§ Source data:
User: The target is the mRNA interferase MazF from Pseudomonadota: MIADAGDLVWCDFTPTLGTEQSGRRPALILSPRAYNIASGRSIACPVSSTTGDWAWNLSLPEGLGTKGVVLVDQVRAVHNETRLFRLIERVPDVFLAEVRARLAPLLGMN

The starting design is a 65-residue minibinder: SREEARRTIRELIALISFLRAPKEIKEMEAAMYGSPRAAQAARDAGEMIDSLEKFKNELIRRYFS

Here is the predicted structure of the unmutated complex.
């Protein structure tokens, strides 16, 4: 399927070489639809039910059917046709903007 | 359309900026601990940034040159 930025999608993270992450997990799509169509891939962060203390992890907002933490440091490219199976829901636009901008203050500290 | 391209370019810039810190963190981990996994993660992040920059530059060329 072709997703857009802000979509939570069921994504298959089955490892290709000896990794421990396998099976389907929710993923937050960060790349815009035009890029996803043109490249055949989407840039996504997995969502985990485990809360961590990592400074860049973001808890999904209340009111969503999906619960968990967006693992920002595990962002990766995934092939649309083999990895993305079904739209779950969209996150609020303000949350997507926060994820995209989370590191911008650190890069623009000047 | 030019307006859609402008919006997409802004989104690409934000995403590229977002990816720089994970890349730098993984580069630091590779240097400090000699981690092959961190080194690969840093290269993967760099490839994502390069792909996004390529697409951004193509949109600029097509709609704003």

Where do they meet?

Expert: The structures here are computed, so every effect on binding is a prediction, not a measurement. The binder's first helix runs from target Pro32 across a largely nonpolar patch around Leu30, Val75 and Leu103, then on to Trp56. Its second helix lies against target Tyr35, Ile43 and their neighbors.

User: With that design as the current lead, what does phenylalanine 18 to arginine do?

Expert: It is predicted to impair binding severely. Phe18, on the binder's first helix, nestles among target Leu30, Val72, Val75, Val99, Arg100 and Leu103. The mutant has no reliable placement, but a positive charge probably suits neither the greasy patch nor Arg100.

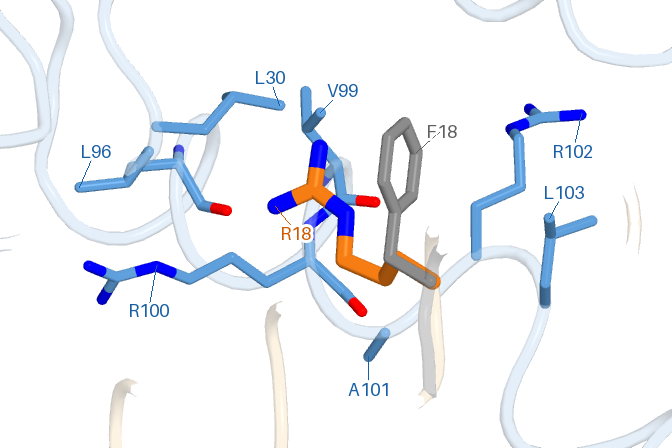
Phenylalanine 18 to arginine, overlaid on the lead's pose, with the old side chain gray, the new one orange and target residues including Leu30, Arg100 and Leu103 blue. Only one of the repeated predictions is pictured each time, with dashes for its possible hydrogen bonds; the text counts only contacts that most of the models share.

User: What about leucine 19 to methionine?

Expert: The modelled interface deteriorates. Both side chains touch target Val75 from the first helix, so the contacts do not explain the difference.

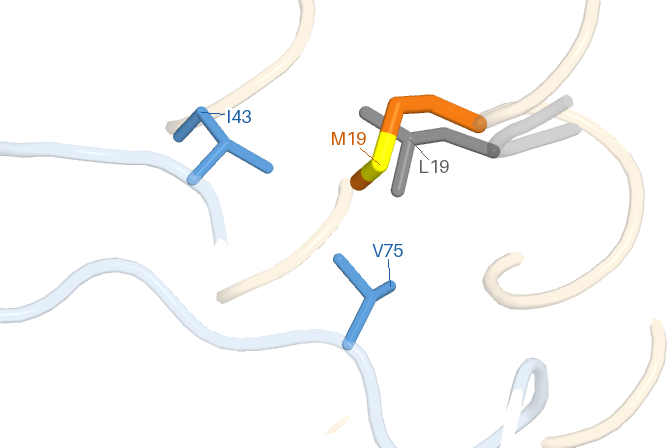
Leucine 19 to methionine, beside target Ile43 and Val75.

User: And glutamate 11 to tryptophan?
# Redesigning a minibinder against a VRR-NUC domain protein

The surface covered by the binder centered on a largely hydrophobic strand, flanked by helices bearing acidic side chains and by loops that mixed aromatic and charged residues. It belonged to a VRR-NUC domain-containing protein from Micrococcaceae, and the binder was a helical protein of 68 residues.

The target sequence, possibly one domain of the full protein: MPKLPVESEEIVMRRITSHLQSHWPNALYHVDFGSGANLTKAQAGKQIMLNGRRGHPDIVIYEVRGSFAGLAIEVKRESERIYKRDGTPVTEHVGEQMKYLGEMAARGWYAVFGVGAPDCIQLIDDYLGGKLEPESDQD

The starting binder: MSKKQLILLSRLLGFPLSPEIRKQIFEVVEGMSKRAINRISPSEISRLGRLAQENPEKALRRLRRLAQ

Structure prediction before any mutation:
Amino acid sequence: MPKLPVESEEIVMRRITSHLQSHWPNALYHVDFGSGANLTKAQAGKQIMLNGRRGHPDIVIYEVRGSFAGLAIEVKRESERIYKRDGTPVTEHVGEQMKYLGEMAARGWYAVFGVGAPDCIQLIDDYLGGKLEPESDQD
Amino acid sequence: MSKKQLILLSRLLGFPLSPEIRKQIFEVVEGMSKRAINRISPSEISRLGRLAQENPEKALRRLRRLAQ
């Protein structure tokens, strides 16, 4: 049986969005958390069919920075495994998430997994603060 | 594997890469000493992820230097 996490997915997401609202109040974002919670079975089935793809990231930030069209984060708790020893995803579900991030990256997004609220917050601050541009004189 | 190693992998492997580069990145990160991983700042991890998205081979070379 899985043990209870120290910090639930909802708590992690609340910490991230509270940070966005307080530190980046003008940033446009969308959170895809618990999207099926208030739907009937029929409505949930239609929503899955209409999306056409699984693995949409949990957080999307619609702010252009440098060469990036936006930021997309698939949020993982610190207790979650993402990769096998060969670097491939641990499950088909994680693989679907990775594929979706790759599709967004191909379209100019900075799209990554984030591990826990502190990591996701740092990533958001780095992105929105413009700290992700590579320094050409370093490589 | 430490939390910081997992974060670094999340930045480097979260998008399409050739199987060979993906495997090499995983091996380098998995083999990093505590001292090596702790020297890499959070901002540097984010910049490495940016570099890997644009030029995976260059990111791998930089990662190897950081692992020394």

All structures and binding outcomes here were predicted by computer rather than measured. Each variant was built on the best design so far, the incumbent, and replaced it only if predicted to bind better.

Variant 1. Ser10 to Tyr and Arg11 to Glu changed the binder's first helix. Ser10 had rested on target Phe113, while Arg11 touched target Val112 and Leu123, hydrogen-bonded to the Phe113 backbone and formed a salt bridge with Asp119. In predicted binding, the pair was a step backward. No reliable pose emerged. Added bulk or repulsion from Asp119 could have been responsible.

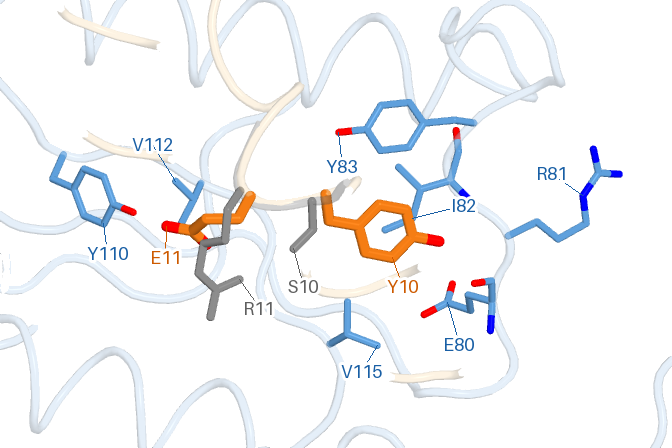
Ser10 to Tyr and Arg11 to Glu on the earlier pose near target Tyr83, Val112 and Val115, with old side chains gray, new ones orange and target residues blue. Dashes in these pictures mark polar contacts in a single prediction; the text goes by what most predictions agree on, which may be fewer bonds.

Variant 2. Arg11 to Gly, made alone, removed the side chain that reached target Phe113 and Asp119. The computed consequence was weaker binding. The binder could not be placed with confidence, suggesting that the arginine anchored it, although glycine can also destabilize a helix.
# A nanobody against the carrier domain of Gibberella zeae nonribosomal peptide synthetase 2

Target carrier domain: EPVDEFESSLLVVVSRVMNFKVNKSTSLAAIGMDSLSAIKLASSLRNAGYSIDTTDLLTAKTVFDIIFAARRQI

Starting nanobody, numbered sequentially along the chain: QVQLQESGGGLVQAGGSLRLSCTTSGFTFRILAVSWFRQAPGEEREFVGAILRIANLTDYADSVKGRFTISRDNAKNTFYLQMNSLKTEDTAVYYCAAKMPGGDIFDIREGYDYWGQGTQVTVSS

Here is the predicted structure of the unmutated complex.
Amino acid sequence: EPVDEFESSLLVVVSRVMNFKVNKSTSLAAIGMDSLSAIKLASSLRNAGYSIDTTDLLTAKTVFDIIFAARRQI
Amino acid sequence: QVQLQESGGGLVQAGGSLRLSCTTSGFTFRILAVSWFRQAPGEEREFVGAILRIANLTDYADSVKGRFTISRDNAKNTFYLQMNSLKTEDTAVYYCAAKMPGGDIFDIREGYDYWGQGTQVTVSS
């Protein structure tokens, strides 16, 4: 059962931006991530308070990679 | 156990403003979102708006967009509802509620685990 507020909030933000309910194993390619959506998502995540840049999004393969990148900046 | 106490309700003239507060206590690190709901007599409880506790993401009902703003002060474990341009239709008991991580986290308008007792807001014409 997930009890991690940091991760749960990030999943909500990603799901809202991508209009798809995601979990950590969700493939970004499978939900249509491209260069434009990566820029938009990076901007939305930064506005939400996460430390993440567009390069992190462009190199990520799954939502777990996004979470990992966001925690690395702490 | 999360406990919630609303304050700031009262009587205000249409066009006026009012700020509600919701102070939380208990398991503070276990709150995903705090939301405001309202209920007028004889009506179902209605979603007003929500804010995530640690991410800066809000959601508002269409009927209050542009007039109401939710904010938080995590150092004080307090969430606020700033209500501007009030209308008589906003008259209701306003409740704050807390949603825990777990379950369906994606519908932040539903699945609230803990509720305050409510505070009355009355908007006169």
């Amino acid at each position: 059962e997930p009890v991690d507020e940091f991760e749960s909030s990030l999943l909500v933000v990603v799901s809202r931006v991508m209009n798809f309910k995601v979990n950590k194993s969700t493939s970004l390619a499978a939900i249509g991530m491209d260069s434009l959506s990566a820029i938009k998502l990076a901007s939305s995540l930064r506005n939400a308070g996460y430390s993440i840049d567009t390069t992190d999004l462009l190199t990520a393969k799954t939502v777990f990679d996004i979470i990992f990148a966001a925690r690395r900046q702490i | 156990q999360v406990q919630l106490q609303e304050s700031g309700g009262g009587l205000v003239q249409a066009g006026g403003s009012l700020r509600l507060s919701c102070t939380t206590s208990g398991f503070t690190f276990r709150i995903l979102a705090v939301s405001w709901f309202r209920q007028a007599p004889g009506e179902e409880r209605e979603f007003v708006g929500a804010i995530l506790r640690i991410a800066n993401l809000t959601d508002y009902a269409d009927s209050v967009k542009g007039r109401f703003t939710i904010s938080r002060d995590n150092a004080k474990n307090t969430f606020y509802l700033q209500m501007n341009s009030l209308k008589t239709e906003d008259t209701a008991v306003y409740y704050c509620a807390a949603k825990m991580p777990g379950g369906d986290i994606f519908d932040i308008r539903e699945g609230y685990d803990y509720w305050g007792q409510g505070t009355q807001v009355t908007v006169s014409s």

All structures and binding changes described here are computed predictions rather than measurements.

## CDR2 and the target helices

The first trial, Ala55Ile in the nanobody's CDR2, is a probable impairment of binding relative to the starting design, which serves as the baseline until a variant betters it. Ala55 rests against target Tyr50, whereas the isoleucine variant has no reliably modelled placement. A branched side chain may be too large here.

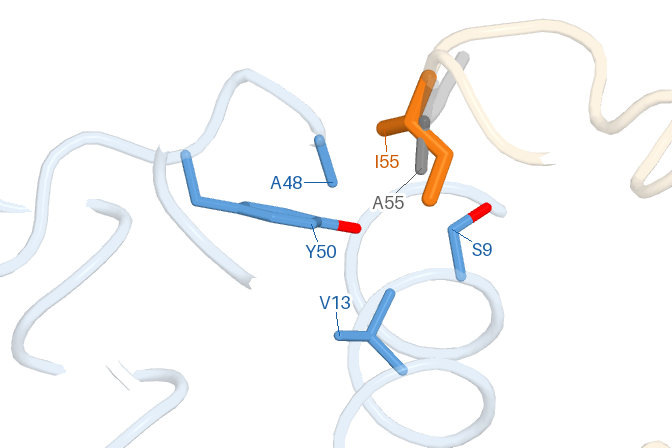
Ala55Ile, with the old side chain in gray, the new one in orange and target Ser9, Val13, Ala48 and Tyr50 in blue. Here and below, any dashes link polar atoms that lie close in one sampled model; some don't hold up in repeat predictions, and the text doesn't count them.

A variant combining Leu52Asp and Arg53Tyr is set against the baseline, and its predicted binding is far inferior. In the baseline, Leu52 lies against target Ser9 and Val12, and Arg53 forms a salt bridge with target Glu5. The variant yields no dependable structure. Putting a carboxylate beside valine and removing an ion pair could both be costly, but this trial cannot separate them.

§ What is expected: Wherever the string "carrier" appears in the data above, copy the line it sits in.

§ Reply to the task:
# A nanobody against the carrier domain of Gibberella zeae nonribosomal peptide synthetase 2
Target carrier domain: EPVDEFESSLLVVVSRVMNFKVNKSTSLAAIGMDSLSAIKLASSLRNAGYSIDTTDLLTAKTVFDIIFAARRQI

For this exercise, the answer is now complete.